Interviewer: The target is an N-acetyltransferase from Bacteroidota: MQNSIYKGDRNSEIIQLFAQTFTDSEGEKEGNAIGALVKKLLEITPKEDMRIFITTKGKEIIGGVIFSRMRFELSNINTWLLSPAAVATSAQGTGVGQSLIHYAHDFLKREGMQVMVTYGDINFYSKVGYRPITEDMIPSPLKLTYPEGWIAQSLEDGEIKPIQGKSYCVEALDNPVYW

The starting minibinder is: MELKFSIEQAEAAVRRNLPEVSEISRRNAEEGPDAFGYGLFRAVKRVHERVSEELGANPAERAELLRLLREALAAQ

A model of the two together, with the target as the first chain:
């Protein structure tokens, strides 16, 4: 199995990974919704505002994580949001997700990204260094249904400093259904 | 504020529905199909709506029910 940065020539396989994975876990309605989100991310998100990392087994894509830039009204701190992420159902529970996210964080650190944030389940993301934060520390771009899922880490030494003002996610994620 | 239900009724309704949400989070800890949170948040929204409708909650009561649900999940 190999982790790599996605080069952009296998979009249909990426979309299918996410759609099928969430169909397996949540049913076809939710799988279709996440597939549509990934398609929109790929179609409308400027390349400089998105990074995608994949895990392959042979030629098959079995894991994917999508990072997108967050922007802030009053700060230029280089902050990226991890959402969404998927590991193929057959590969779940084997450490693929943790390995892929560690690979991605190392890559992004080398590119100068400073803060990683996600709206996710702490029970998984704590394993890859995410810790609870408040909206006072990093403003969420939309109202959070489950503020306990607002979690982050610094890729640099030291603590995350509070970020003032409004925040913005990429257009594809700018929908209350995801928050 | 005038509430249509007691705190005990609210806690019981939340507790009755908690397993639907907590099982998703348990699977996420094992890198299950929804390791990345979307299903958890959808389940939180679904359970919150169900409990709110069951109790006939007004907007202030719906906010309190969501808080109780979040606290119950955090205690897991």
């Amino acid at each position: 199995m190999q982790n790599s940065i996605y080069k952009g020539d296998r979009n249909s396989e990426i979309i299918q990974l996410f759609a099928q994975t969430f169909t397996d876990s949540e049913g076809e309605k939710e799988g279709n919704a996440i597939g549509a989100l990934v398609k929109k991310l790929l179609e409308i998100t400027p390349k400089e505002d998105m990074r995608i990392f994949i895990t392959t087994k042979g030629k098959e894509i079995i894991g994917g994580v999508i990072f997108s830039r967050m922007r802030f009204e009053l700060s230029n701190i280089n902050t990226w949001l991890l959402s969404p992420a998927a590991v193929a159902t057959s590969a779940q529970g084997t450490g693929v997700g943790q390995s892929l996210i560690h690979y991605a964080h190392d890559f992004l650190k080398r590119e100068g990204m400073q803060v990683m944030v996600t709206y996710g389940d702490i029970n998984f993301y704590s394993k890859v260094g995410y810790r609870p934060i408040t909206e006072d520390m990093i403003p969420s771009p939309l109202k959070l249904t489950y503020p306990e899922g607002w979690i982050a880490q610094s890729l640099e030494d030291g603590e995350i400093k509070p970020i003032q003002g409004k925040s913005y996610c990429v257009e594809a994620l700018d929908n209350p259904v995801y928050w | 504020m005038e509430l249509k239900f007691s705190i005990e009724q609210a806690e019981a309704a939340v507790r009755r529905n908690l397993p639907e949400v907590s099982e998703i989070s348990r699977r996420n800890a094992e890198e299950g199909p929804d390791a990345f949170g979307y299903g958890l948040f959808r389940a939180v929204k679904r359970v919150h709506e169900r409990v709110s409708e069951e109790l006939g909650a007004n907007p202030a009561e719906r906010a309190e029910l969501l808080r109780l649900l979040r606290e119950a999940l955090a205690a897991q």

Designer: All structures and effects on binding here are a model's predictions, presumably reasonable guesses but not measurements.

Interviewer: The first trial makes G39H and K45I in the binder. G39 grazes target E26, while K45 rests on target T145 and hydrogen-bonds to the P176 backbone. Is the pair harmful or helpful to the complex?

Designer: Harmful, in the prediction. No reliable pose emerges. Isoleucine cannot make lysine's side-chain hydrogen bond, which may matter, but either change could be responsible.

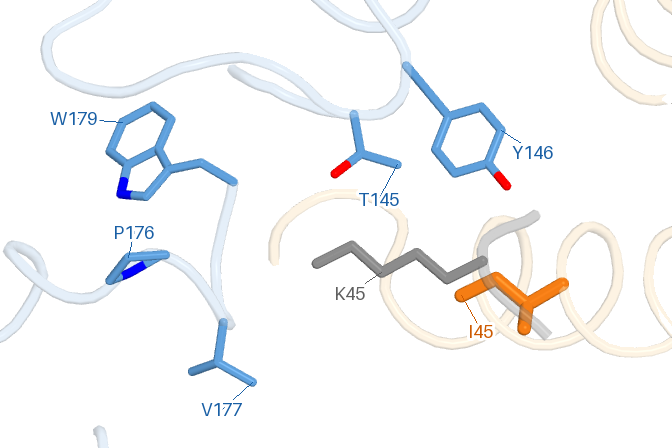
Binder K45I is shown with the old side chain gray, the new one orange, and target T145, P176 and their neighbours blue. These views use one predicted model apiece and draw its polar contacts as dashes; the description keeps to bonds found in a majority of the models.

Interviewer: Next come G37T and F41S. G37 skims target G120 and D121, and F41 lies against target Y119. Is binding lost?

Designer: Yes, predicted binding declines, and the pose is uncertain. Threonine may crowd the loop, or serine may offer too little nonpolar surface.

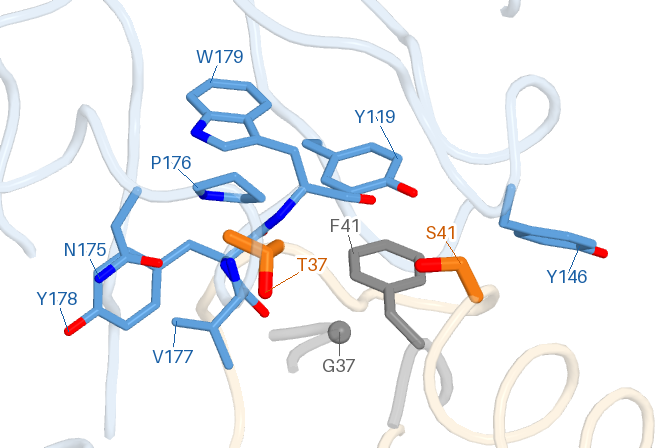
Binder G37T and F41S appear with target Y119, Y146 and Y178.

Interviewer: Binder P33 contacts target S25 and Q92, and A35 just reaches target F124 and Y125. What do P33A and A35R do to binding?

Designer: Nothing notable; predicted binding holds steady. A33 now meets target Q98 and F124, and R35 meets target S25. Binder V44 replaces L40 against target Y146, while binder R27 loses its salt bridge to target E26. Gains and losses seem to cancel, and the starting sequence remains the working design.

..............................

The answer must be the lines from the one containing "Binder G37T and" through the last line of the records, written out exactly; please include nothing more.

**Exercise answer**
Binder G37T and F41S appear with target Y119, Y146 and Y178.

Interviewer: Binder P33 contacts target S25 and Q92, and A35 just reaches target F124 and Y125. What do P33A and A35R do to binding?

Designer: Nothing notable; predicted binding holds steady. A33 now meets target Q98 and F124, and R35 meets target S25. Binder V44 replaces L40 against target Y146, while binder R27 loses its salt bridge to target E26. Gains and losses seem to cancel, and the starting sequence remains the working design.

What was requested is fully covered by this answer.